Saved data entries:
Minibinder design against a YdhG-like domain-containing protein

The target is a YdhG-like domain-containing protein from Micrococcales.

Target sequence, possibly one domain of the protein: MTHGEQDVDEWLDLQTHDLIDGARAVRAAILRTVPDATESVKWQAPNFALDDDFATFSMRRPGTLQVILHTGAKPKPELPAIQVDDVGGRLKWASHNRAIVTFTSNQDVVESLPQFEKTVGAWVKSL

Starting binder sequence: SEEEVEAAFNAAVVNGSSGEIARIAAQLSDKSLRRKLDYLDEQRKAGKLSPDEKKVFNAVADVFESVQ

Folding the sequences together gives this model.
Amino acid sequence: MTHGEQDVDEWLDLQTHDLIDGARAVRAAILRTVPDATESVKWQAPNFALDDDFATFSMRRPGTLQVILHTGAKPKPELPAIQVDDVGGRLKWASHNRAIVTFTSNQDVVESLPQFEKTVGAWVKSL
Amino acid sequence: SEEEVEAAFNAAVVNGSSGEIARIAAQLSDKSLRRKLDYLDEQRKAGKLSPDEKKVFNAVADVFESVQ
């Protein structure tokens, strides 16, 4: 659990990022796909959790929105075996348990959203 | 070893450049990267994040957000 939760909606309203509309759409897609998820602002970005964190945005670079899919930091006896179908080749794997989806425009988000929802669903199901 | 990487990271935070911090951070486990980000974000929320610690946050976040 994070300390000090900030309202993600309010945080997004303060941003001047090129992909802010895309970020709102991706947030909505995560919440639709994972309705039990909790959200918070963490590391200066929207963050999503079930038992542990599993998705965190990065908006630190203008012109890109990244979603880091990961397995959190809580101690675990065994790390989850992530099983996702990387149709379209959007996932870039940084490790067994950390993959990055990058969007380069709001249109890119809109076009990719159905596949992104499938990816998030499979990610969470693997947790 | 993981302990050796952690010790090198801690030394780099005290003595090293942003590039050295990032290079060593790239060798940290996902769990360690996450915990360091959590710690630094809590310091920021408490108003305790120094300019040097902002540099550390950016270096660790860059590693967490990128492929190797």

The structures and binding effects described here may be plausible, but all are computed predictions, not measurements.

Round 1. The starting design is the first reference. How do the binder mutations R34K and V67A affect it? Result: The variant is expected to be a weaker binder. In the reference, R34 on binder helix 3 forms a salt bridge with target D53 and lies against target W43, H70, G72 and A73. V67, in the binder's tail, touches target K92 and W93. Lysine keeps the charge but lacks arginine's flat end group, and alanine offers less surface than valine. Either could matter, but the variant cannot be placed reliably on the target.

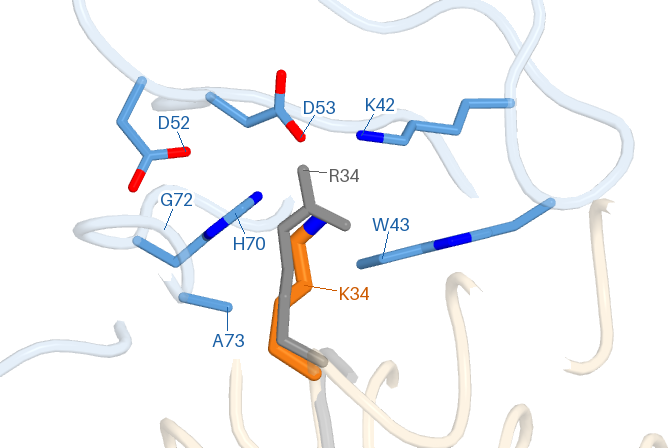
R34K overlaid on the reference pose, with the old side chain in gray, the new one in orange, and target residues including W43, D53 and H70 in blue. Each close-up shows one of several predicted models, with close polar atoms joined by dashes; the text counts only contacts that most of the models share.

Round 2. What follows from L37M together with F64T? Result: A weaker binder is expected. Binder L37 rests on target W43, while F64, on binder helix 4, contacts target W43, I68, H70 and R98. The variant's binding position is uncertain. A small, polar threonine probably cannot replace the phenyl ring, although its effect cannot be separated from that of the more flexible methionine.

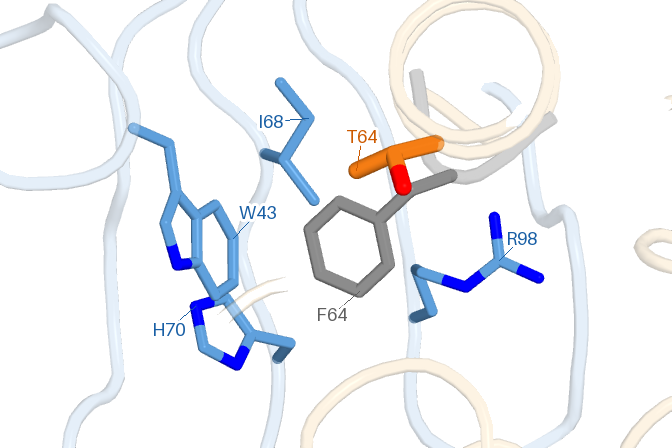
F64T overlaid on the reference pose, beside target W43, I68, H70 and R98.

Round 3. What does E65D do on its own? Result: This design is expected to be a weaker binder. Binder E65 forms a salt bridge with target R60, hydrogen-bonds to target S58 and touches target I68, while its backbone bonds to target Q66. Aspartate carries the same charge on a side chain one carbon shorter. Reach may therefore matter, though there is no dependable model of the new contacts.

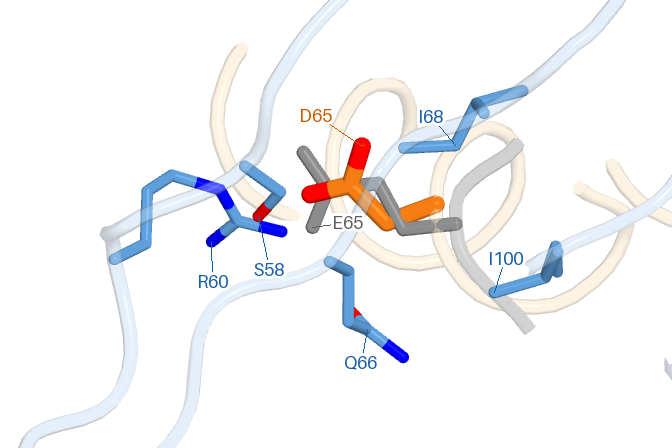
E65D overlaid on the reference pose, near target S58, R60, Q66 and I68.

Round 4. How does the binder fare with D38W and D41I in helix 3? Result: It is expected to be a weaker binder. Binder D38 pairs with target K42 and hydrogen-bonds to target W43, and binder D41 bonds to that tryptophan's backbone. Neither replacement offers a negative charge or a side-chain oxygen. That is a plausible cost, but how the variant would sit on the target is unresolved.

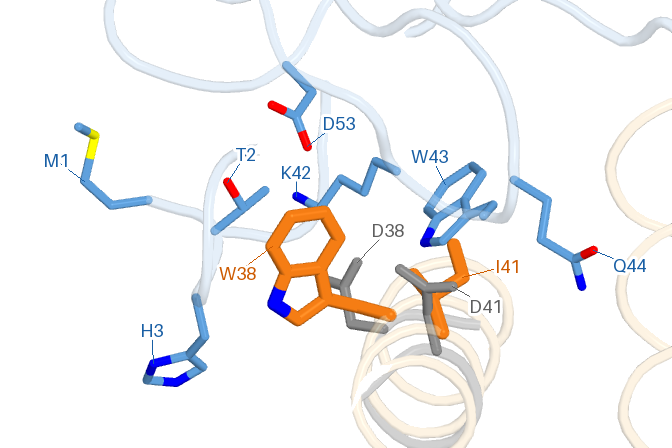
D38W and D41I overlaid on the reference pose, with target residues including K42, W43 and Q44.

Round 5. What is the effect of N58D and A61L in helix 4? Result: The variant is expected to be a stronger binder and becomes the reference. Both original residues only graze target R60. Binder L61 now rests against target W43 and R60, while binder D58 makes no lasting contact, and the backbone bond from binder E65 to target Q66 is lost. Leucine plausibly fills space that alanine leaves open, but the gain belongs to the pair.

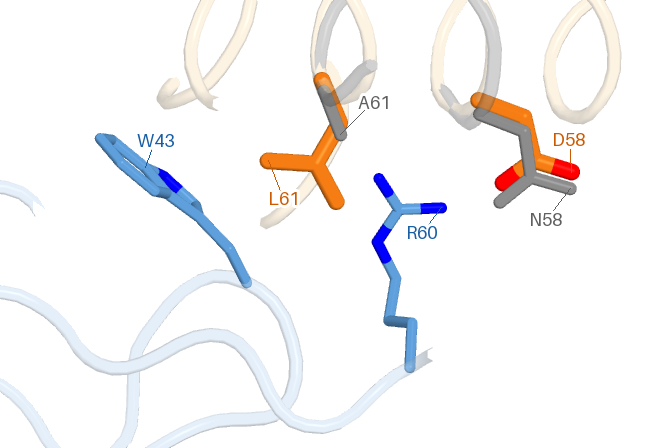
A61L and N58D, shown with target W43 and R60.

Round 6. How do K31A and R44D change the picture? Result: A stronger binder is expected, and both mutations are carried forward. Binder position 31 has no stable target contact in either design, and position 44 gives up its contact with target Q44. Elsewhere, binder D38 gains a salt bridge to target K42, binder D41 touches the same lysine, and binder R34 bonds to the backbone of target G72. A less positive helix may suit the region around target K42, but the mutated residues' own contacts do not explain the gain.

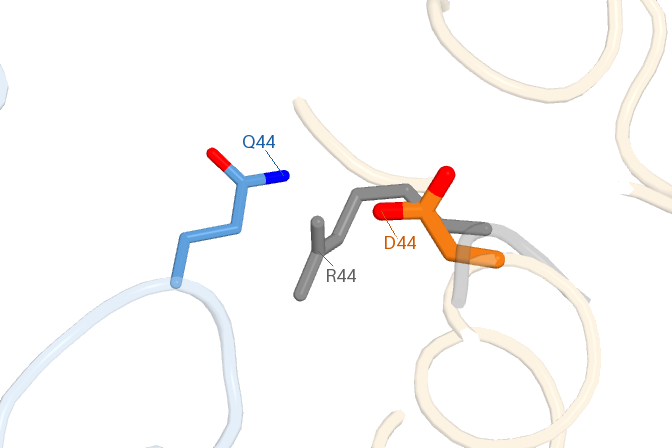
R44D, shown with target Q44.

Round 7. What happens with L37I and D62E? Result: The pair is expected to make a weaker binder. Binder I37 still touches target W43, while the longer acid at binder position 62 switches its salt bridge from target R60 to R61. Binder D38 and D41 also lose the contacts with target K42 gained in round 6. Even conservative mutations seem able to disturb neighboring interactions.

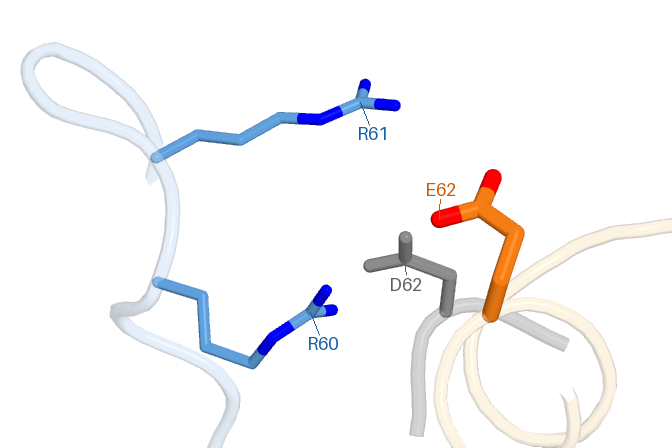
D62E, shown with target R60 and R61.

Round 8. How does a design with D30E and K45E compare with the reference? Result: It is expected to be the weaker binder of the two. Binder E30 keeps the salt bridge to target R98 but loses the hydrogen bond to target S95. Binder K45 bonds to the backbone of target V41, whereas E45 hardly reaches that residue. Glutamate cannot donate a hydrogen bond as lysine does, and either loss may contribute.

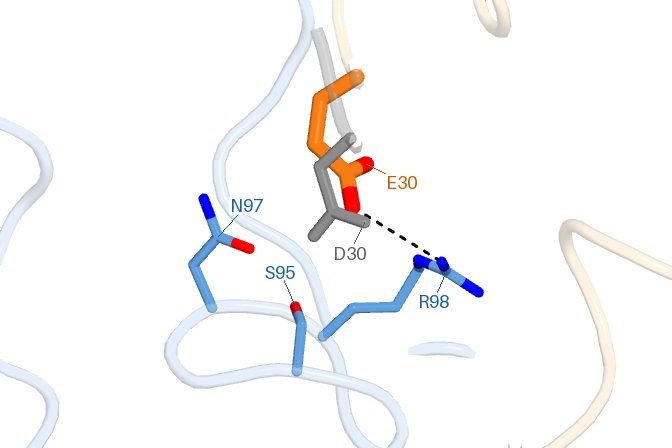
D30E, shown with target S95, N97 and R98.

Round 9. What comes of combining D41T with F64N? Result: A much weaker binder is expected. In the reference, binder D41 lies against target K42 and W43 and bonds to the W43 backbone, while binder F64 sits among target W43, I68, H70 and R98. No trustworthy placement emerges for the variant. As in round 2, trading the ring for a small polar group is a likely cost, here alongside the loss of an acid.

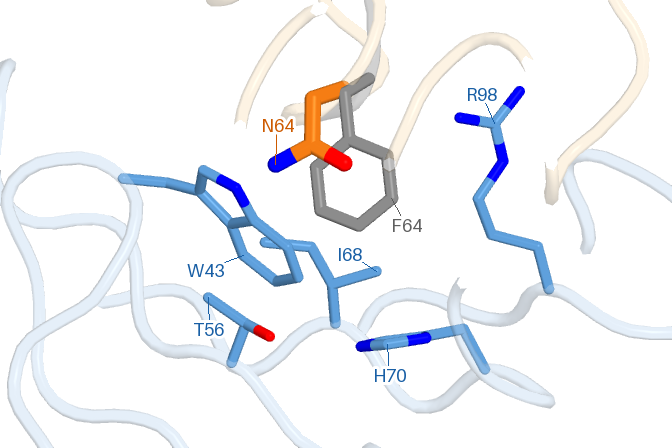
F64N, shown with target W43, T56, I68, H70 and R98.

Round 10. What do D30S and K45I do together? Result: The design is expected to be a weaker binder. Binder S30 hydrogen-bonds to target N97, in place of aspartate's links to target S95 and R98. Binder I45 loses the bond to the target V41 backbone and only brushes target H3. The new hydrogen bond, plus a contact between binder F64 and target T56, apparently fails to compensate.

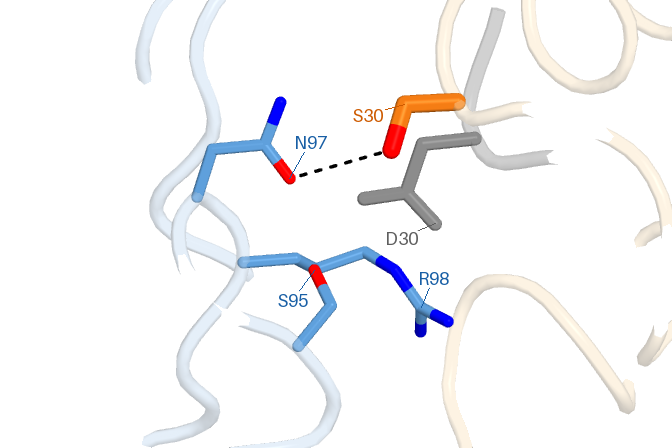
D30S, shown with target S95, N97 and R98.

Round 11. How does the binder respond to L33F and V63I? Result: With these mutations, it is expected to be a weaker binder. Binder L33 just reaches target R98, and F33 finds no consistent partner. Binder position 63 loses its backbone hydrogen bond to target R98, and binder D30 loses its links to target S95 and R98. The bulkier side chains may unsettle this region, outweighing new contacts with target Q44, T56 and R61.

==

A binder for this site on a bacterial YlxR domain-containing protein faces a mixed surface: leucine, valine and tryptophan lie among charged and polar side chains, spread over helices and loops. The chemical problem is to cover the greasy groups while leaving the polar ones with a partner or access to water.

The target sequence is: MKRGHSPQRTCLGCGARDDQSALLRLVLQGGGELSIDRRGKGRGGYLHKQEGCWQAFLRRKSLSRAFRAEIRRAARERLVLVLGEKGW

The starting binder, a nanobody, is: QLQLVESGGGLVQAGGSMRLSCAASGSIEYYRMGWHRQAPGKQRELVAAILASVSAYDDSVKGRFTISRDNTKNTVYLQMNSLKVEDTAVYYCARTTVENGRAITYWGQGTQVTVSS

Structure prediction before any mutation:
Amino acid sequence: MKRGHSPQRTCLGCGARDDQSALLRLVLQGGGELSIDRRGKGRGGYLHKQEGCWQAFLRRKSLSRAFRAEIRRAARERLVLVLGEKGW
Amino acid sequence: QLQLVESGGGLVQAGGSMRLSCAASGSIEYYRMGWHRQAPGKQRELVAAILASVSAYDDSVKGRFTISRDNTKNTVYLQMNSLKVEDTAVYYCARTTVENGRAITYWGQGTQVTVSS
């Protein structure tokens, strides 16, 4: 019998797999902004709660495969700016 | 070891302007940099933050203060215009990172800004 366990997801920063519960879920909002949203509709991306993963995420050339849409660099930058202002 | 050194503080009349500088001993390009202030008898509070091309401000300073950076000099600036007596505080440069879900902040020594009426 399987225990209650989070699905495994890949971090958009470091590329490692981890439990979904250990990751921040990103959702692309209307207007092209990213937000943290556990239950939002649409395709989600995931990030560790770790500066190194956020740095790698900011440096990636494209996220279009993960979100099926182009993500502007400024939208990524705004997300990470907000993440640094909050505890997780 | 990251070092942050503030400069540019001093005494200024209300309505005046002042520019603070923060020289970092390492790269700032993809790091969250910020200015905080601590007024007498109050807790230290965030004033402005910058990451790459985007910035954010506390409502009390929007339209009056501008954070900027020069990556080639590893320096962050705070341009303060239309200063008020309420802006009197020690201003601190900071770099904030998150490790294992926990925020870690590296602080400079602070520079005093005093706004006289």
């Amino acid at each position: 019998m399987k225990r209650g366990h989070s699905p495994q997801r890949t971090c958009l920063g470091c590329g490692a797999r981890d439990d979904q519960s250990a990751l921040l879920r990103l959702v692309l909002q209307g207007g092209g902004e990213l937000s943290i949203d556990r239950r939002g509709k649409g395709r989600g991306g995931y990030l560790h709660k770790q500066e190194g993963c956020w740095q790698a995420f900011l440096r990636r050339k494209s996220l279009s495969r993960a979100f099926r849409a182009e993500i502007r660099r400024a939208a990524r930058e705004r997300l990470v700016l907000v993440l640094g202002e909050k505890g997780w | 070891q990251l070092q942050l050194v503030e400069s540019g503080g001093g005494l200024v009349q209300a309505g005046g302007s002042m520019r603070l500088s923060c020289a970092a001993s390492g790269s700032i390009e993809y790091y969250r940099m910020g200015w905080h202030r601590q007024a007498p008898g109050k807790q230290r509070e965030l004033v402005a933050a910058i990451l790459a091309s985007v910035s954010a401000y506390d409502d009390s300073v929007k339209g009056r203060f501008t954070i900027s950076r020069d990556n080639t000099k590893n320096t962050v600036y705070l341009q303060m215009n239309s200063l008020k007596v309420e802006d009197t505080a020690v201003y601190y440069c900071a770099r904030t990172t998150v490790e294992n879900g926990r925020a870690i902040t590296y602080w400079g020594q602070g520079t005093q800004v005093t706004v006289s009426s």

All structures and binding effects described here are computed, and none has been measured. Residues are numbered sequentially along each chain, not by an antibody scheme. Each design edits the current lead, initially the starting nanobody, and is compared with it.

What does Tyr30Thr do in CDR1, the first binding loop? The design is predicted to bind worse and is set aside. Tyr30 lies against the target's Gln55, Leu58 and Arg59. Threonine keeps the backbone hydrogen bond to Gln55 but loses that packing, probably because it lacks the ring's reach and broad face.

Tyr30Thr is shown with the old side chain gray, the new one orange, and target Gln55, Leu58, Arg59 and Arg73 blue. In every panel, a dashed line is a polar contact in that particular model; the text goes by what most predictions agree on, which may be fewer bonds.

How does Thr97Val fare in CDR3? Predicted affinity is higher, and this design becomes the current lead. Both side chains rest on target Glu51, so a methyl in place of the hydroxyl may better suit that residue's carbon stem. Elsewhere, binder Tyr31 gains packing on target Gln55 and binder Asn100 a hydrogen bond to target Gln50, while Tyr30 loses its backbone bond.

▶ [TASK DIRECTIONS]:
The output should be exactly the lines above from the line containing "Tyr30Thr is shown" to the line containing "How does Thr97Val", inclusive, with no other lines.

▶ [RESPONSE BOX]:
Tyr30Thr is shown with the old side chain gray, the new one orange, and target Gln55, Leu58, Arg59 and Arg73 blue. In every panel, a dashed line is a polar contact in that particular model; the text goes by what most predictions agree on, which may be fewer bonds.

How does Thr97Val fare in CDR3? Predicted affinity is higher, and this design becomes the current lead. Both side chains rest on target Glu51, so a methyl in place of the hydroxyl may better suit that residue's carbon stem. Elsewhere, binder Tyr31 gains packing on target Gln55 and binder Asn100 a hydrogen bond to target Gln50, while Tyr30 loses its backbone bond.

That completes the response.